• WORK INSTRUCTION:
Repeat each entry word for word. Leave any images out of the copy.

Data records
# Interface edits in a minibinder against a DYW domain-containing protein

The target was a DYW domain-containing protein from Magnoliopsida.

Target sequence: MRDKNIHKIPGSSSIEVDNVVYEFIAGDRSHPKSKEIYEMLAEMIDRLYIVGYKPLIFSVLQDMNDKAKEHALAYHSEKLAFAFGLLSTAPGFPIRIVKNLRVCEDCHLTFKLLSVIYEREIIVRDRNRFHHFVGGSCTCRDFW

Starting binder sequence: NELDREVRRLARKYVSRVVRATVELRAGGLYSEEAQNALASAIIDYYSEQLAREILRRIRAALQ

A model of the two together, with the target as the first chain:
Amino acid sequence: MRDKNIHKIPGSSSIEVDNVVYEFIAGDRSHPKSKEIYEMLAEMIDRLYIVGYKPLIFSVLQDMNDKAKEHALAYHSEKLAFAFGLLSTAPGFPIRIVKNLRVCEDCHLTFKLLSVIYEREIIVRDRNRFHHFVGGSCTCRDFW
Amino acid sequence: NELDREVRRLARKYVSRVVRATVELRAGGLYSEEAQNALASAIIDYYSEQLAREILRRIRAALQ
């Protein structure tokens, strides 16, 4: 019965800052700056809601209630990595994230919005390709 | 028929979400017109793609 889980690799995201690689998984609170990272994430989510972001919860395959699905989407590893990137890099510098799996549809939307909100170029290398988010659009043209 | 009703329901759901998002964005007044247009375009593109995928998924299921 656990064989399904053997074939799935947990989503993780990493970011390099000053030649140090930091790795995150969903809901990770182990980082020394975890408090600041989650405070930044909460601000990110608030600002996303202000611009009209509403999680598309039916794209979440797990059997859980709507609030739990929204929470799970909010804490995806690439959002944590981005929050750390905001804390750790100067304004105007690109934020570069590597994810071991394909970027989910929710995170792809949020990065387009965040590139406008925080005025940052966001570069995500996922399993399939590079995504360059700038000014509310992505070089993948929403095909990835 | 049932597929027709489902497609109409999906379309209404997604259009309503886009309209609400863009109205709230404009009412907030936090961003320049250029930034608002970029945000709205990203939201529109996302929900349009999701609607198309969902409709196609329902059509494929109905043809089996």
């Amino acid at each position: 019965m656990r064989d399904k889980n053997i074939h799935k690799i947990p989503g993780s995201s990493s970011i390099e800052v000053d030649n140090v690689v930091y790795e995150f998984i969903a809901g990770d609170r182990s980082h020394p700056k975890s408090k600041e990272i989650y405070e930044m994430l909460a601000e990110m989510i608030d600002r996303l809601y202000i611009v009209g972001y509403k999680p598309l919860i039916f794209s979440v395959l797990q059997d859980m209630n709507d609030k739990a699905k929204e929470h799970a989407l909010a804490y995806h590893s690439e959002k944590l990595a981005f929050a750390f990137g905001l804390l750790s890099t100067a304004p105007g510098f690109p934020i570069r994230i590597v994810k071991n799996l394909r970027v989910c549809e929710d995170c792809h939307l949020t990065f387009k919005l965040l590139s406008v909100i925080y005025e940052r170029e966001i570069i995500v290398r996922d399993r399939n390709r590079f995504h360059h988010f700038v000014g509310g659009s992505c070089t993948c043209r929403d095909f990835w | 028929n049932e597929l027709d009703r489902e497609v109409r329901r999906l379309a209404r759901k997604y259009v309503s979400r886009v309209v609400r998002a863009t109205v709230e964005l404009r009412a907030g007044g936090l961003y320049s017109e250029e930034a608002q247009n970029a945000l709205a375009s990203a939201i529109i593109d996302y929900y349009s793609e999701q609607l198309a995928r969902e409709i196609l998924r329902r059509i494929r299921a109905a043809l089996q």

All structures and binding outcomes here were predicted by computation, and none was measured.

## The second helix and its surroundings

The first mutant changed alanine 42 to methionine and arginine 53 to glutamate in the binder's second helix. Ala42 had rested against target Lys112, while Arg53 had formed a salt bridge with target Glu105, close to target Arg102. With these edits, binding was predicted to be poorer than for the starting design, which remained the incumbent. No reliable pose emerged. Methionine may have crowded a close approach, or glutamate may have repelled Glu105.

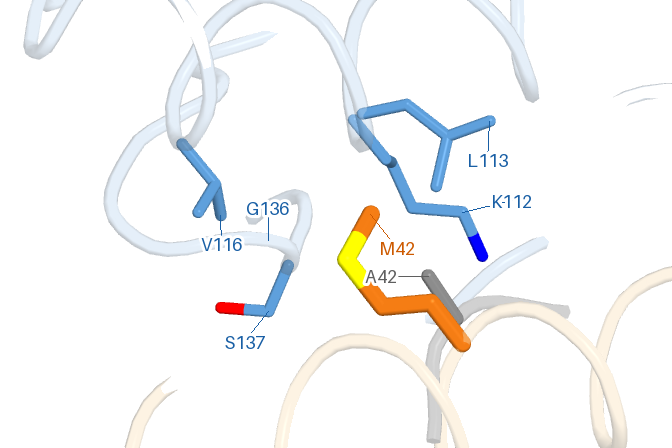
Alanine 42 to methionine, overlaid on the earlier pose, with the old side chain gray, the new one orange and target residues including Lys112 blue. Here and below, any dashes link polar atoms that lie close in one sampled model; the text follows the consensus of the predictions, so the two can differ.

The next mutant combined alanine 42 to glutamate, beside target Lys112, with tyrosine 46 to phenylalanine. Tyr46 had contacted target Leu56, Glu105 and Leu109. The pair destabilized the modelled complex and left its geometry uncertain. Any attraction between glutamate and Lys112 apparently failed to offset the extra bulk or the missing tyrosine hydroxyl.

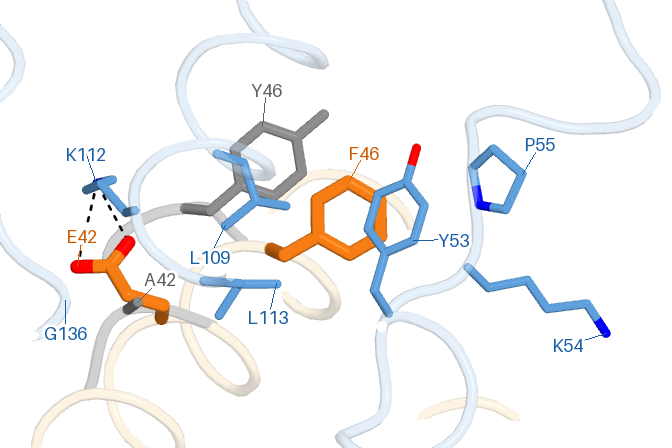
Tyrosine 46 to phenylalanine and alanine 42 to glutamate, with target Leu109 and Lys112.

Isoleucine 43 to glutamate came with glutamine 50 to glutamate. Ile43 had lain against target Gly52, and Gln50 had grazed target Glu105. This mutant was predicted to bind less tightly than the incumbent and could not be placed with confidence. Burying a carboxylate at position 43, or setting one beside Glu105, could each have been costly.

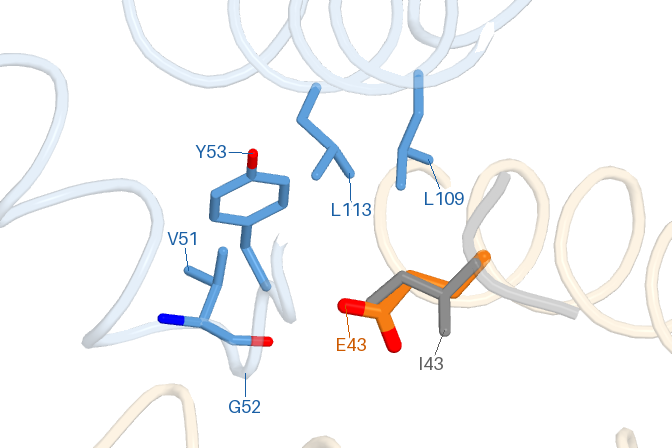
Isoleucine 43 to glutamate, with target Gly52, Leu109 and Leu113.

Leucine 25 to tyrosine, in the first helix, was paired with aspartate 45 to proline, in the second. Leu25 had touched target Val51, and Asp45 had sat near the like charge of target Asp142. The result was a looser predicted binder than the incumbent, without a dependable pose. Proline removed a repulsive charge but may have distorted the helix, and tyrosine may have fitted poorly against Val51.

• RESULT:
# Interface edits in a minibinder against a DYW domain-containing protein

The target was a DYW domain-containing protein from Magnoliopsida.

Target sequence: MRDKNIHKIPGSSSIEVDNVVYEFIAGDRSHPKSKEIYEMLAEMIDRLYIVGYKPLIFSVLQDMNDKAKEHALAYHSEKLAFAFGLLSTAPGFPIRIVKNLRVCEDCHLTFKLLSVIYEREIIVRDRNRFHHFVGGSCTCRDFW

Starting binder sequence: NELDREVRRLARKYVSRVVRATVELRAGGLYSEEAQNALASAIIDYYSEQLAREILRRIRAALQ

A model of the two together, with the target as the first chain:
Amino acid sequence: MRDKNIHKIPGSSSIEVDNVVYEFIAGDRSHPKSKEIYEMLAEMIDRLYIVGYKPLIFSVLQDMNDKAKEHALAYHSEKLAFAFGLLSTAPGFPIRIVKNLRVCEDCHLTFKLLSVIYEREIIVRDRNRFHHFVGGSCTCRDFW
Amino acid sequence: NELDREVRRLARKYVSRVVRATVELRAGGLYSEEAQNALASAIIDYYSEQLAREILRRIRAALQ
């Protein structure tokens, strides 16, 4: 019965800052700056809601209630990595994230919005390709 | 028929979400017109793609 889980690799995201690689998984609170990272994430989510972001919860395959699905989407590893990137890099510098799996549809939307909100170029290398988010659009043209 | 009703329901759901998002964005007044247009375009593109995928998924299921 656990064989399904053997074939799935947990989503993780990493970011390099000053030649140090930091790795995150969903809901990770182990980082020394975890408090600041989650405070930044909460601000990110608030600002996303202000611009009209509403999680598309039916794209979440797990059997859980709507609030739990929204929470799970909010804490995806690439959002944590981005929050750390905001804390750790100067304004105007690109934020570069590597994810071991394909970027989910929710995170792809949020990065387009965040590139406008925080005025940052966001570069995500996922399993399939590079995504360059700038000014509310992505070089993948929403095909990835 | 049932597929027709489902497609109409999906379309209404997604259009309503886009309209609400863009109205709230404009009412907030936090961003320049250029930034608002970029945000709205990203939201529109996302929900349009999701609607198309969902409709196609329902059509494929109905043809089996």
């Amino acid at each position: 019965m656990r064989d399904k889980n053997i074939h799935k690799i947990p989503g993780s995201s990493s970011i390099e800052v000053d030649n140090v690689v930091y790795e995150f998984i969903a809901g990770d609170r182990s980082h020394p700056k975890s408090k600041e990272i989650y405070e930044m994430l909460a601000e990110m989510i608030d600002r996303l809601y202000i611009v009209g972001y509403k999680p598309l919860i039916f794209s979440v395959l797990q059997d859980m209630n709507d609030k739990a699905k929204e929470h799970a989407l909010a804490y995806h590893s690439e959002k944590l990595a981005f929050a750390f990137g905001l804390l750790s890099t100067a304004p105007g510098f690109p934020i570069r994230i590597v994810k071991n799996l394909r970027v989910c549809e929710d995170c792809h939307l949020t990065f387009k919005l965040l590139s406008v909100i925080y005025e940052r170029e966001i570069i995500v290398r996922d399993r399939n390709r590079f995504h360059h988010f700038v000014g509310g659009s992505c070089t993948c043209r929403d095909f990835w | 028929n049932e597929l027709d009703r489902e497609v109409r329901r999906l379309a209404r759901k997604y259009v309503s979400r886009v309209v609400r998002a863009t109205v709230e964005l404009r009412a907030g007044g936090l961003y320049s017109e250029e930034a608002q247009n970029a945000l709205a375009s990203a939201i529109i593109d996302y929900y349009s793609e999701q609607l198309a995928r969902e409709i196609l998924r329902r059509i494929r299921a109905a043809l089996q």

All structures and binding outcomes here were predicted by computation, and none was measured.

## The second helix and its surroundings

The first mutant changed alanine 42 to methionine and arginine 53 to glutamate in the binder's second helix. Ala42 had rested against target Lys112, while Arg53 had formed a salt bridge with target Glu105, close to target Arg102. With these edits, binding was predicted to be poorer than for the starting design, which remained the incumbent. No reliable pose emerged. Methionine may have crowded a close approach, or glutamate may have repelled Glu105.

Alanine 42 to methionine, overlaid on the earlier pose, with the old side chain gray, the new one orange and target residues including Lys112 blue. Here and below, any dashes link polar atoms that lie close in one sampled model; the text follows the consensus of the predictions, so the two can differ.

The next mutant combined alanine 42 to glutamate, beside target Lys112, with tyrosine 46 to phenylalanine. Tyr46 had contacted target Leu56, Glu105 and Leu109. The pair destabilized the modelled complex and left its geometry uncertain. Any attraction between glutamate and Lys112 apparently failed to offset the extra bulk or the missing tyrosine hydroxyl.

Tyrosine 46 to phenylalanine and alanine 42 to glutamate, with target Leu109 and Lys112.

Isoleucine 43 to glutamate came with glutamine 50 to glutamate. Ile43 had lain against target Gly52, and Gln50 had grazed target Glu105. This mutant was predicted to bind less tightly than the incumbent and could not be placed with confidence. Burying a carboxylate at position 43, or setting one beside Glu105, could each have been costly.

Isoleucine 43 to glutamate, with target Gly52, Leu109 and Leu113.

Leucine 25 to tyrosine, in the first helix, was paired with aspartate 45 to proline, in the second. Leu25 had touched target Val51, and Asp45 had sat near the like charge of target Asp142. The result was a looser predicted binder than the incumbent, without a dependable pose. Proline removed a repulsive charge but may have distorted the helix, and tyrosine may have fitted poorly against Val51.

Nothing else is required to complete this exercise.